Carl Samuelson
- Carl Samuelson, 1946

Profile
- Positions: Defensive tackle, tackle, end

Personal information
- Born: April 11, 1923 Grand Island, Nebraska, U.S.
- Died: August 17, 1995 (aged 68) Lincoln, Nebraska, U.S.
- Listed height: 6 ft 4 in (1.93 m)
- Listed weight: 250 lb (113 kg)

Career information
- High school: Grand Island (NE)
- College: Nebraska
- NFL draft: 1947: 10th round, 93rd overall pick

Career history
- Pittsburgh Steelers (1948-1951);

Awards and highlights
- 2× Second-team All-Big Six (1946, 1947);

Career NFL statistics
- Games: 43
- Stats at Pro Football Reference

= Carl Samuelson (American football) =

American football player (1923–1995)

Carl Clinton Samuelson (April 11, 1923 - August 17, 1995) was an American professional football player who played at the defensive tackle and tackle positions.

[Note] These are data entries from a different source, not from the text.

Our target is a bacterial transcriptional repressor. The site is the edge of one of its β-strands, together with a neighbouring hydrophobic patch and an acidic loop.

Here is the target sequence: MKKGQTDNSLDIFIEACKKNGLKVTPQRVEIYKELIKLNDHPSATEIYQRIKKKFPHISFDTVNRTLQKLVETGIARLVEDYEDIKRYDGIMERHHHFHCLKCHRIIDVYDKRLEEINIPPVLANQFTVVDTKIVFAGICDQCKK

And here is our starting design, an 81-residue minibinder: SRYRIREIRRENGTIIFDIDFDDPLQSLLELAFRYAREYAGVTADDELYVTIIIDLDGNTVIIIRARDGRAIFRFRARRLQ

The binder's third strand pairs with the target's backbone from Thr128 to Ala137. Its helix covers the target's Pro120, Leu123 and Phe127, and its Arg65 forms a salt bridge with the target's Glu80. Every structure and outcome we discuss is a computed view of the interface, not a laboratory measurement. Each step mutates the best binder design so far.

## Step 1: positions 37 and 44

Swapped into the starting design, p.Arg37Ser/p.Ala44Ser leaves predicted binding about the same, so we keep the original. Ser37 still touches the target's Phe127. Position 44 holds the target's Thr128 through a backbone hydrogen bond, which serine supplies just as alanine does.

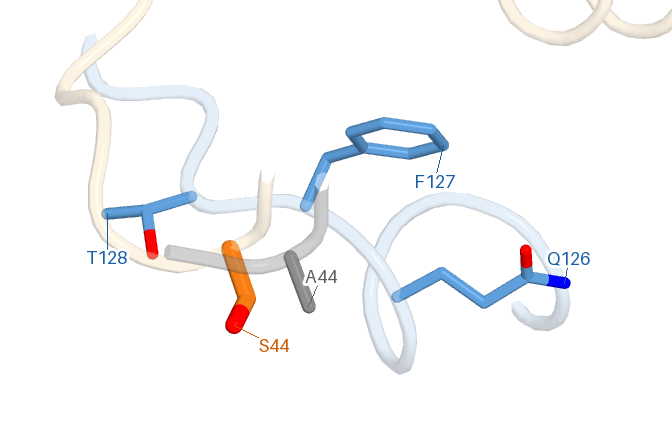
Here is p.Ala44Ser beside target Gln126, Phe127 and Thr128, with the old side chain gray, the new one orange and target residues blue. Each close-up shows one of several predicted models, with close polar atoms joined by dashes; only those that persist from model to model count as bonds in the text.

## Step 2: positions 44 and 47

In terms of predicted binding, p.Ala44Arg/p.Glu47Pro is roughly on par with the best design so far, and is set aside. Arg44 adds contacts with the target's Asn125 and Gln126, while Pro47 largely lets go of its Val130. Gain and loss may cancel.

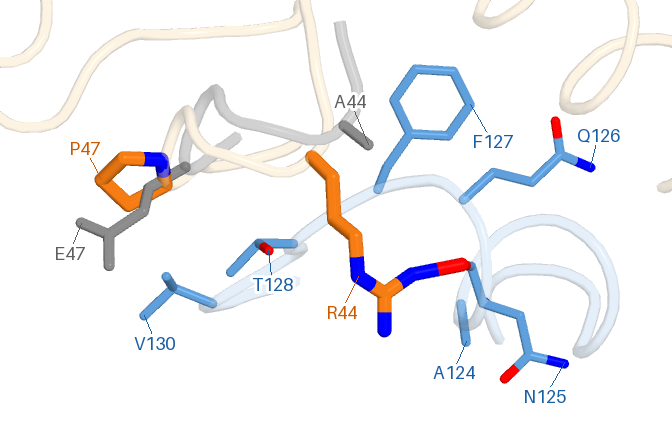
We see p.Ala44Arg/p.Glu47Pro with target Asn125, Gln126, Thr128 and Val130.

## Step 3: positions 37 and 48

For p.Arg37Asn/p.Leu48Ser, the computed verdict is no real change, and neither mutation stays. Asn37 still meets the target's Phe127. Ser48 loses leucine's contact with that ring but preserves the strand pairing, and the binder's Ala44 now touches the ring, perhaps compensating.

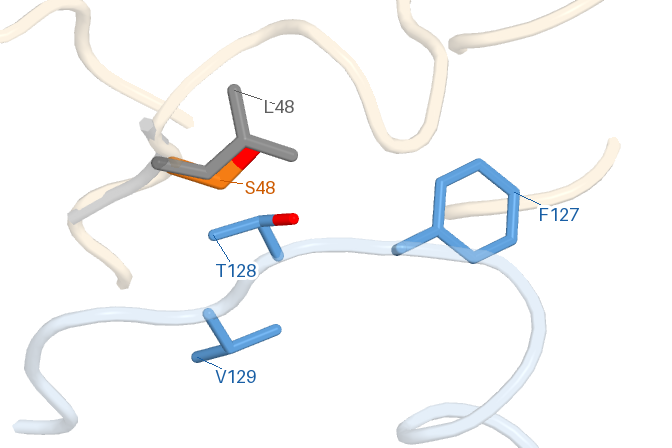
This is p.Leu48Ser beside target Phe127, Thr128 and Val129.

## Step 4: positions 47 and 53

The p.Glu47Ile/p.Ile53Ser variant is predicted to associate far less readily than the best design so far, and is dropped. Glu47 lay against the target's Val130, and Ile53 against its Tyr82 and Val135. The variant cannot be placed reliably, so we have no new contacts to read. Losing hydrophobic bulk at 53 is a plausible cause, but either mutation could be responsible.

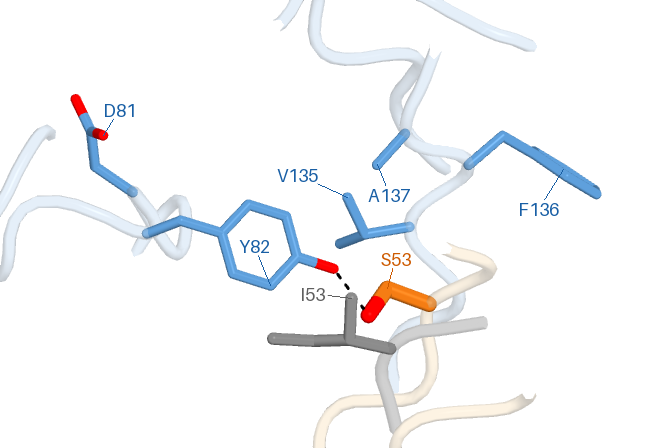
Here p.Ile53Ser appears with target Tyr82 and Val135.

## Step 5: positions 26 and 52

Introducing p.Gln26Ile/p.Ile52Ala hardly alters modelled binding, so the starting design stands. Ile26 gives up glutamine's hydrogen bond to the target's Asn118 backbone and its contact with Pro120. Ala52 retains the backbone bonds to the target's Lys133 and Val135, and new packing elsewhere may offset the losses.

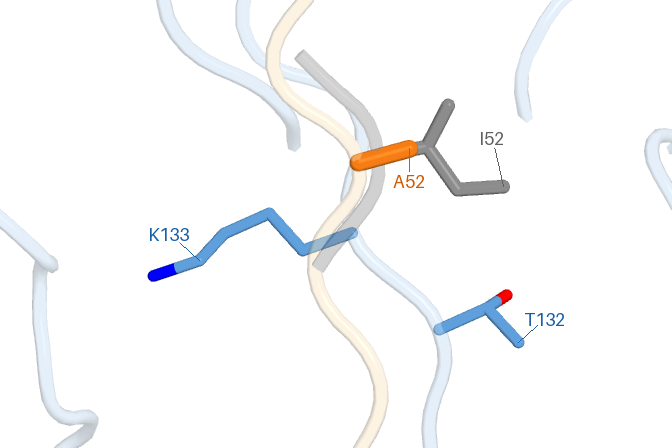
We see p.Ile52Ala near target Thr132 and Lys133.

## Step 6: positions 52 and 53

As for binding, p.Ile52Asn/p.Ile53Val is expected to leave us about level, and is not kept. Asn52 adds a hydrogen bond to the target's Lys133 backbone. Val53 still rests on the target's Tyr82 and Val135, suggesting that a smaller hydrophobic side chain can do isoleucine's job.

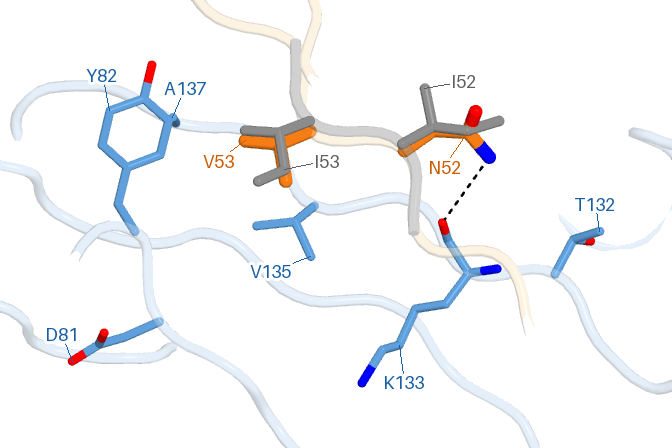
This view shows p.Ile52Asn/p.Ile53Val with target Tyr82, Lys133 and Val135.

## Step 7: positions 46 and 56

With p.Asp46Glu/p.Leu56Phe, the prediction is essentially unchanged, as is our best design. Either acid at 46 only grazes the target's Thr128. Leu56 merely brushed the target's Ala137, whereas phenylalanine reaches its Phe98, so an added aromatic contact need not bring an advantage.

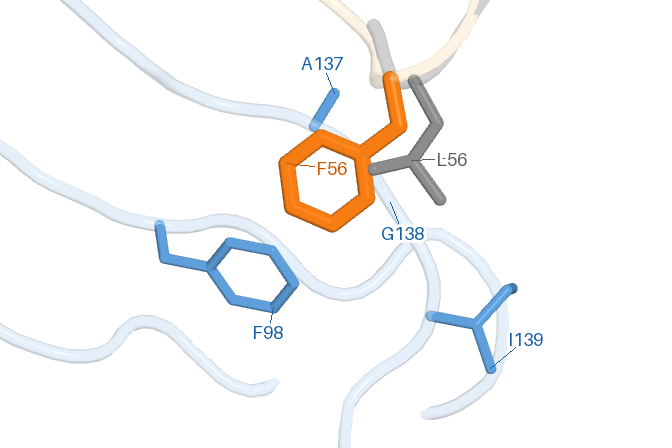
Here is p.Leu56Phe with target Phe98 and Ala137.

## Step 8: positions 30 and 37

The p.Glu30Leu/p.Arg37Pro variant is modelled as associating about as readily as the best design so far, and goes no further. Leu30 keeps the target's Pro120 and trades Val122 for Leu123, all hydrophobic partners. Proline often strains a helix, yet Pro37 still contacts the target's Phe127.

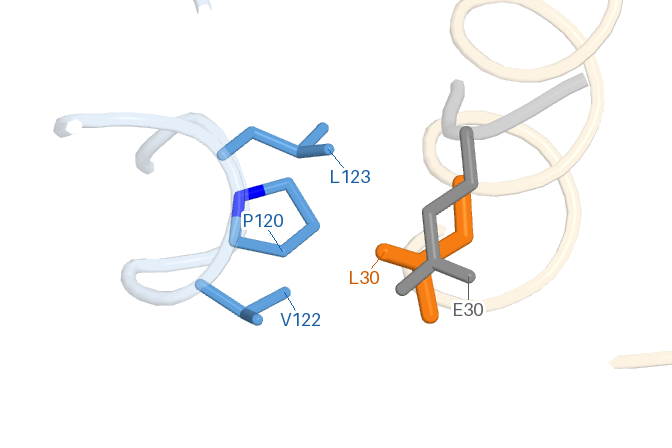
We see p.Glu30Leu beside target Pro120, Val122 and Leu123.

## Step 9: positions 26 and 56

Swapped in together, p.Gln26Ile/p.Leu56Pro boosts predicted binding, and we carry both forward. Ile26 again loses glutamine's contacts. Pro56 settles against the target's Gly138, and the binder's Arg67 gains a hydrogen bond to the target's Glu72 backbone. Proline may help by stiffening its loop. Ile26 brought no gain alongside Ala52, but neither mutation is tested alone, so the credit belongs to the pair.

He played college football at Nebraska in 1946 and 1947 and professional football for the Pittsburgh Steelers from 1947 to 1951.

==Early life==
Samuelson was born in 1923 in Grand Island, Nebraska, and attended Grand Island High School. He served in the U.S. Navy during World War II. After the war, he played college football for the Nebraska Cornhuskers at tackle in 1946 and at end and tackle in 1947. He was inducted in 1992 into the Nebraska Football Hall of Fame.

==Pittsburgh Steelers==
Samuelson was selected by the Pittsburgh Steelers in the 10th round (83rd overall pick) of the 1947 NFL draft. In March 1948, he announced he would leave school early to play professional football. He played for the Steelers from 1948 to 1951 and appeared in a total of 43 NFL games, 12 as a starter. He scored his only NFL touchdown against the New York Giants in October 1949 when he ripped the ball from the arms of running back Joe Scott and ran 24 yards to score. In June 1952, the Steelers traded Samuelson to the New York Giants in exchange for Al Patterson. He did not appear in any regular-season games with the Giants.

==Later life==
After his playing career ended, Samuelson was an employee of Storz Brewing for approximately 20 years. In the 1970s, he also owned Sam's Pub in downtown Lincoln, Nebraska. He died in 1995 at age 72 in Grand Island, Nebraska.